> _Work item_
In the data below, set down exactly the lines from the one containing "HC Phe58 to" up to and including the one containing "4. Problem: HC". Leave the pictures out.

Items listed in a dataset:
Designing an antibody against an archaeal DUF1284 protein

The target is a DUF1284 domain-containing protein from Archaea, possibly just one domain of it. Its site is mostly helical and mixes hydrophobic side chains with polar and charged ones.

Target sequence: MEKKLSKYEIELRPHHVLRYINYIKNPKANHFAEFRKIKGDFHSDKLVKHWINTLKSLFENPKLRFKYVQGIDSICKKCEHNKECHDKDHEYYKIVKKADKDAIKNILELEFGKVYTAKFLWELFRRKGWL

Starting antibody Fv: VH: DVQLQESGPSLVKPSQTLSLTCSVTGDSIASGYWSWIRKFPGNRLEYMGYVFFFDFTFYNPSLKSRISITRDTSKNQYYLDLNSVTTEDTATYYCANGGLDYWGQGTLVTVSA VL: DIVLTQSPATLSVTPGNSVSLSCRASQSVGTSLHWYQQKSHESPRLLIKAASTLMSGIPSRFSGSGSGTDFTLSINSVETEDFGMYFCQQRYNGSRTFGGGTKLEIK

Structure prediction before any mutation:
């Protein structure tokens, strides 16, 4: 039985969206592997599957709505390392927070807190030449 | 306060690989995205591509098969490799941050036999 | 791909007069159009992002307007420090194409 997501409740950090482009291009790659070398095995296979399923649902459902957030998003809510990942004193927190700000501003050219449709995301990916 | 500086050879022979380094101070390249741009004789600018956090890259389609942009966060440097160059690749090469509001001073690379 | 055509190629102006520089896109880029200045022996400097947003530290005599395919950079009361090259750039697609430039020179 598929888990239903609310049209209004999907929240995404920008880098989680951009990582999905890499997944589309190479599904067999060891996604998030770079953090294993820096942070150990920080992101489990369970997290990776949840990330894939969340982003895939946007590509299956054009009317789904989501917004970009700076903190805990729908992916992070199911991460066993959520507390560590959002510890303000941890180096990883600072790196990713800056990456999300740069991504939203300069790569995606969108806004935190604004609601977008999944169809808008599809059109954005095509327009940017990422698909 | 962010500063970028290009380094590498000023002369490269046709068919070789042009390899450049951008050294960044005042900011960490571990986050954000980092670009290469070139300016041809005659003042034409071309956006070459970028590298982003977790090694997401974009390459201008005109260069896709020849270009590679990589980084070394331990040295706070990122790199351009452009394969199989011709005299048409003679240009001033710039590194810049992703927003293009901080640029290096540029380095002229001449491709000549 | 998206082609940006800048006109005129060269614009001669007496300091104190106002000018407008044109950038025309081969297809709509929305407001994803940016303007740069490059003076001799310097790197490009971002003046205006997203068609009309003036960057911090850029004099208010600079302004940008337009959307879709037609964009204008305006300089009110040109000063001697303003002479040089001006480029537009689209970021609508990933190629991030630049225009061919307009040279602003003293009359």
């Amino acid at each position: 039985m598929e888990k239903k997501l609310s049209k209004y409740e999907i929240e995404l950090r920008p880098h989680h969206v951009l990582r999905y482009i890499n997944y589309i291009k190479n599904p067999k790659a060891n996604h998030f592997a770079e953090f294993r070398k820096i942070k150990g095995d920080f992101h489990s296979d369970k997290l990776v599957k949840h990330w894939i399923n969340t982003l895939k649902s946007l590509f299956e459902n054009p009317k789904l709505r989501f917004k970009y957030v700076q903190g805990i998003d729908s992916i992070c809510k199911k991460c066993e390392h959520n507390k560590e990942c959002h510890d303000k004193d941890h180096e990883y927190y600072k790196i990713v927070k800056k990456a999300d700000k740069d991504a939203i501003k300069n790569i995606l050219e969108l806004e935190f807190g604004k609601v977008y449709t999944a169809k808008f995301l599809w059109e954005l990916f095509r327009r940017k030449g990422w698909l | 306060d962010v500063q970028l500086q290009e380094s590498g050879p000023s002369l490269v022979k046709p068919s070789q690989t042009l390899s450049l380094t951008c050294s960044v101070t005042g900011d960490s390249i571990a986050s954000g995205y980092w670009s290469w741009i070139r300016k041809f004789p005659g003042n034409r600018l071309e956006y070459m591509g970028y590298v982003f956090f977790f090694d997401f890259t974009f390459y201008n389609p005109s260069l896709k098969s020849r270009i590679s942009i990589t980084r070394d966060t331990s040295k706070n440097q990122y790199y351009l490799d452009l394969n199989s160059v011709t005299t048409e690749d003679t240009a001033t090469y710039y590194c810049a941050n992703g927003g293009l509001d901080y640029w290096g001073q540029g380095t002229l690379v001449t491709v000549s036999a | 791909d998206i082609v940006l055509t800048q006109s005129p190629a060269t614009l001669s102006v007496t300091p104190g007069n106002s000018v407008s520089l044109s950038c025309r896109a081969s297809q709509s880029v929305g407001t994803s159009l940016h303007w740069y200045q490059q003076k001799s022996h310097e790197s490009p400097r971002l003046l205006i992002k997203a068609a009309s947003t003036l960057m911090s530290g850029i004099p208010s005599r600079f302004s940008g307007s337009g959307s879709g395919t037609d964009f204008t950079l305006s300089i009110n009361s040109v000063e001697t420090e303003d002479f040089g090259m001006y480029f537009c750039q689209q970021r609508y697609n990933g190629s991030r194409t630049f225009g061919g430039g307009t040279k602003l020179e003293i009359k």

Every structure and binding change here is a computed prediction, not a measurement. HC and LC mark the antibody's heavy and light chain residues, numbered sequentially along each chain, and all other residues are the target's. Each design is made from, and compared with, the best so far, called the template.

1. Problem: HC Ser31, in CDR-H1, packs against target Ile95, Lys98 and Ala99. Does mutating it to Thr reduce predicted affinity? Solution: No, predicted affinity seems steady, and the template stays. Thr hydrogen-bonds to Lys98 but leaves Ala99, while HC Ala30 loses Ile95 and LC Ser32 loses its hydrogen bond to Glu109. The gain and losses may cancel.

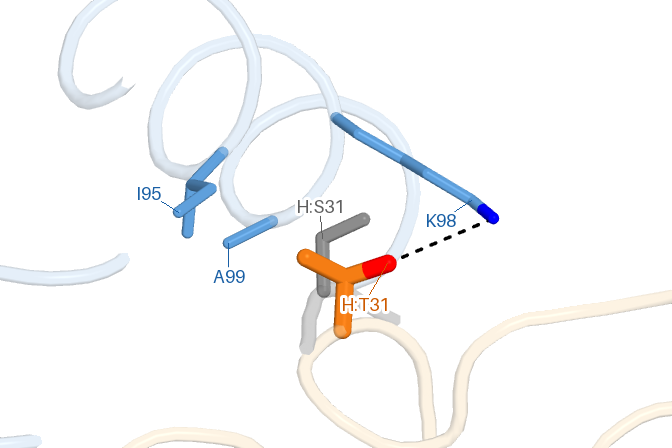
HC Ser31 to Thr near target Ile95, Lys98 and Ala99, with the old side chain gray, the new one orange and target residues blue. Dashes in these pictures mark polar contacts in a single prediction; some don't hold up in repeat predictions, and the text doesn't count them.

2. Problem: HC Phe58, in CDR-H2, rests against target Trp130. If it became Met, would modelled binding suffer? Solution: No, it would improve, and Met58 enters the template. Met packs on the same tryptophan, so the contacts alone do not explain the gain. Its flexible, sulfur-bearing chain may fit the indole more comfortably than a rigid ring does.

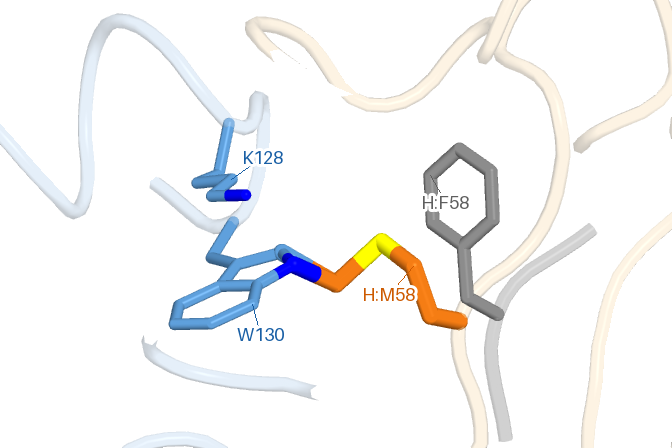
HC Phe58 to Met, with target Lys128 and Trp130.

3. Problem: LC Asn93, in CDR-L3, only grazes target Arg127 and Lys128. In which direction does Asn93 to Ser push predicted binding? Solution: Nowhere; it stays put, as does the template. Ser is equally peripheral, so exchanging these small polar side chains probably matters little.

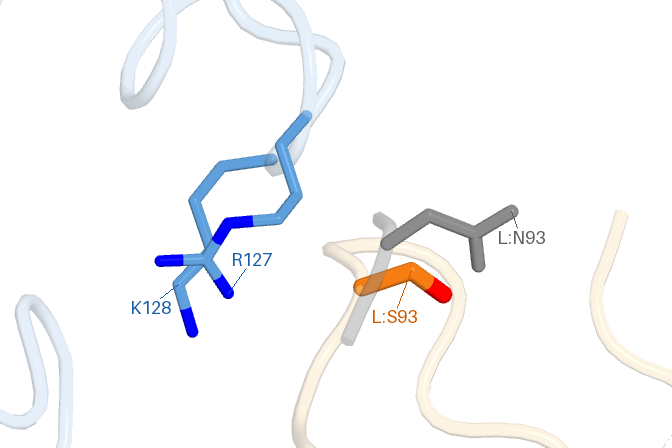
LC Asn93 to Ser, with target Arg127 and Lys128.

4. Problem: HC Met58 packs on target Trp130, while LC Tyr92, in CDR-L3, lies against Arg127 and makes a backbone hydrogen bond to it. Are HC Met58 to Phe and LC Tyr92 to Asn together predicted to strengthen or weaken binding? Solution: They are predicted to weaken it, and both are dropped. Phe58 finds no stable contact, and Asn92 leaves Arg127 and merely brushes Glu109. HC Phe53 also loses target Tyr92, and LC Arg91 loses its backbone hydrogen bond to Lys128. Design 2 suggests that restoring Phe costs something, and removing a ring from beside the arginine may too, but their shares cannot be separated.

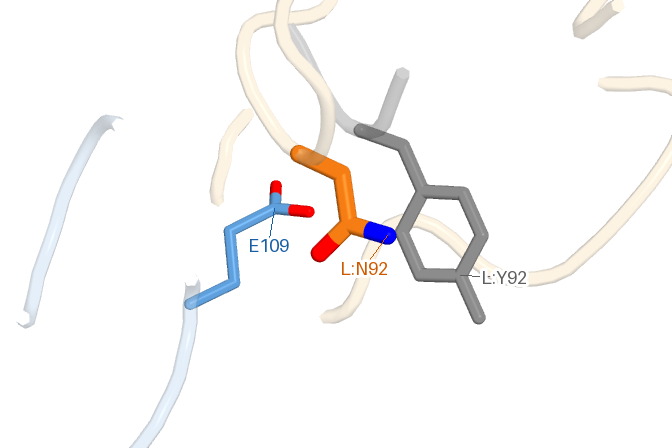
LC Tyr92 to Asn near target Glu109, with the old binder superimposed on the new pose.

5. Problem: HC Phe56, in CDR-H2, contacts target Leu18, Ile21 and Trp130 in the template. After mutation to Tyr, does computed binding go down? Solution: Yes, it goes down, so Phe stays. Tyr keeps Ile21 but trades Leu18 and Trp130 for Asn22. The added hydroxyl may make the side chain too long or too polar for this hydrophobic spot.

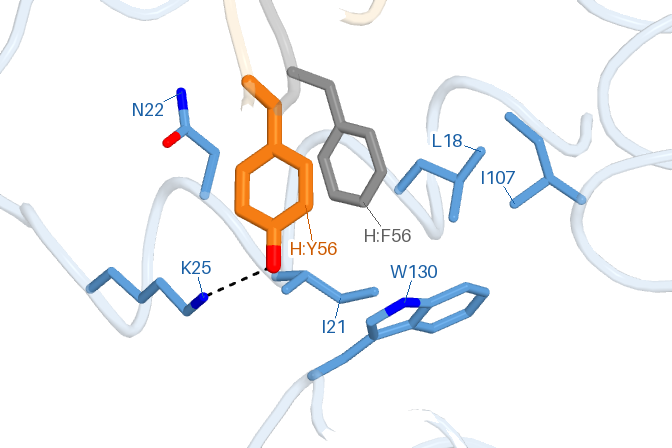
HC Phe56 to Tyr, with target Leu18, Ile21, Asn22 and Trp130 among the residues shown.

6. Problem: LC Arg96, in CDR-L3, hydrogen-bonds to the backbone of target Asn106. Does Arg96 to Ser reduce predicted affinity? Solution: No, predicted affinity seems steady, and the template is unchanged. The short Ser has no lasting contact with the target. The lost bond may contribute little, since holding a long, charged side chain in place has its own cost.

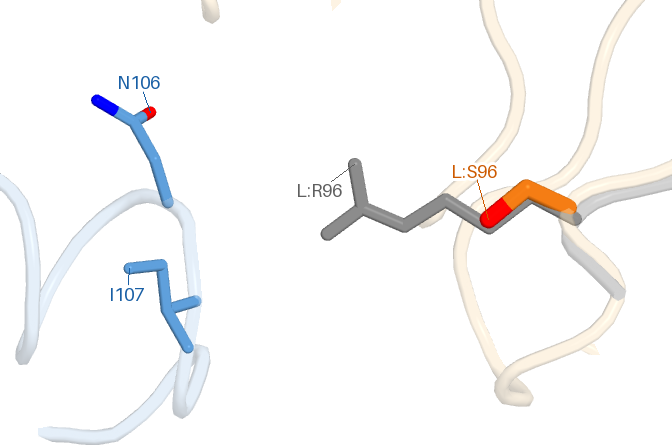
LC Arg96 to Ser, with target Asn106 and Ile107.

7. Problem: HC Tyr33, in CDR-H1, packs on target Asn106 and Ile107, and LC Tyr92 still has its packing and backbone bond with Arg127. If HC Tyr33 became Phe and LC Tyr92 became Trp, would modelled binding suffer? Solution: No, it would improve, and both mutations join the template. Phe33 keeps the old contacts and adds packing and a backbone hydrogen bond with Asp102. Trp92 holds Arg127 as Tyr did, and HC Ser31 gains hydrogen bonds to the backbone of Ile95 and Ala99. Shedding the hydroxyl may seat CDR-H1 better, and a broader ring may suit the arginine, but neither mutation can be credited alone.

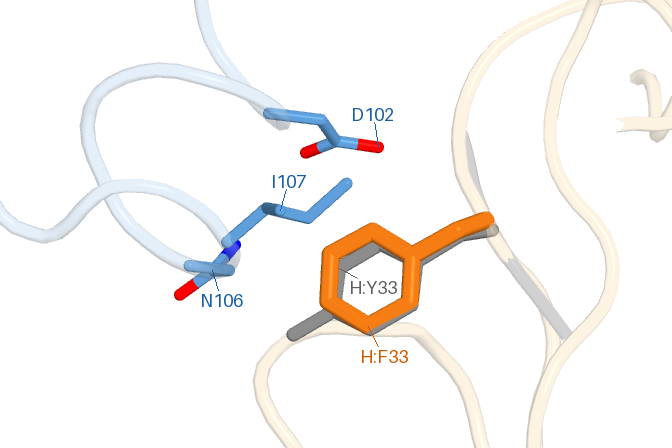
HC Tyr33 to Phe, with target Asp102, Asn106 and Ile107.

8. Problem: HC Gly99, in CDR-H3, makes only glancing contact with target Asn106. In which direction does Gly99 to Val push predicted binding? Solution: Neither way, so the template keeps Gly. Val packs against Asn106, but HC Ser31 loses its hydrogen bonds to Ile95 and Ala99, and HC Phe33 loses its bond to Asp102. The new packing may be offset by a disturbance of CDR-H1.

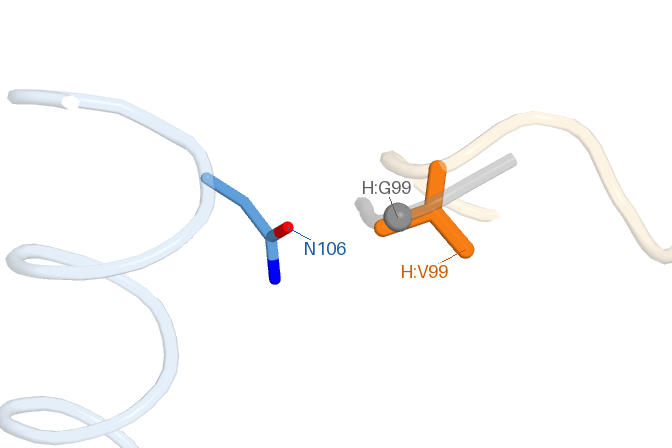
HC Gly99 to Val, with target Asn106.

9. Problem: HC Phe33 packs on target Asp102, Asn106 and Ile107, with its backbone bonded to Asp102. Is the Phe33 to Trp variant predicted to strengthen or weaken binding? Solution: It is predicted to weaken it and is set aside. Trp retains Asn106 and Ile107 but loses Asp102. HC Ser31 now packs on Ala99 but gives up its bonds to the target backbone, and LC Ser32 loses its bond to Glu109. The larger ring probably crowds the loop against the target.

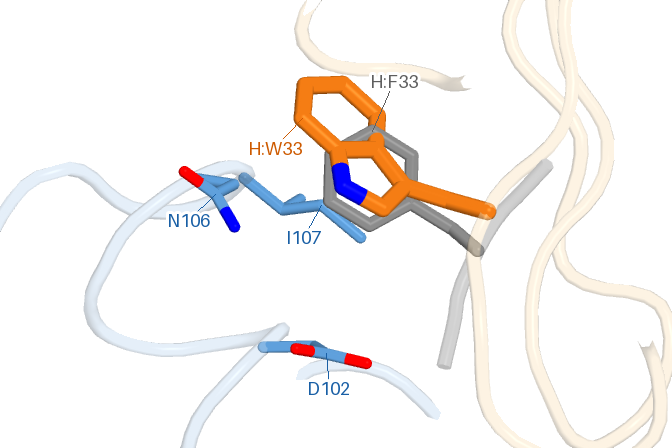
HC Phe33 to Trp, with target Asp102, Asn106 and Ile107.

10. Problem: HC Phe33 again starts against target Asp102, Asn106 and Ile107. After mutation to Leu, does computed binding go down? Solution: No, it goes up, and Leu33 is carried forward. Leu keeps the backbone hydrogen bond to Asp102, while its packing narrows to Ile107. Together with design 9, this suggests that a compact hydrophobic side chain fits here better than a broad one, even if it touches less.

> _Worked solution_
HC Phe58 to Met, with target Lys128 and Trp130.

3. Problem: LC Asn93, in CDR-L3, only grazes target Arg127 and Lys128. In which direction does Asn93 to Ser push predicted binding? Solution: Nowhere; it stays put, as does the template. Ser is equally peripheral, so exchanging these small polar side chains probably matters little.

LC Asn93 to Ser, with target Arg127 and Lys128.

4. Problem: HC Met58 packs on target Trp130, while LC Tyr92, in CDR-L3, lies against Arg127 and makes a backbone hydrogen bond to it. Are HC Met58 to Phe and LC Tyr92 to Asn together predicted to strengthen or weaken binding? Solution: They are predicted to weaken it, and both are dropped. Phe58 finds no stable contact, and Asn92 leaves Arg127 and merely brushes Glu109. HC Phe53 also loses target Tyr92, and LC Arg91 loses its backbone hydrogen bond to Lys128. Design 2 suggests that restoring Phe costs something, and removing a ring from beside the arginine may too, but their shares cannot be separated.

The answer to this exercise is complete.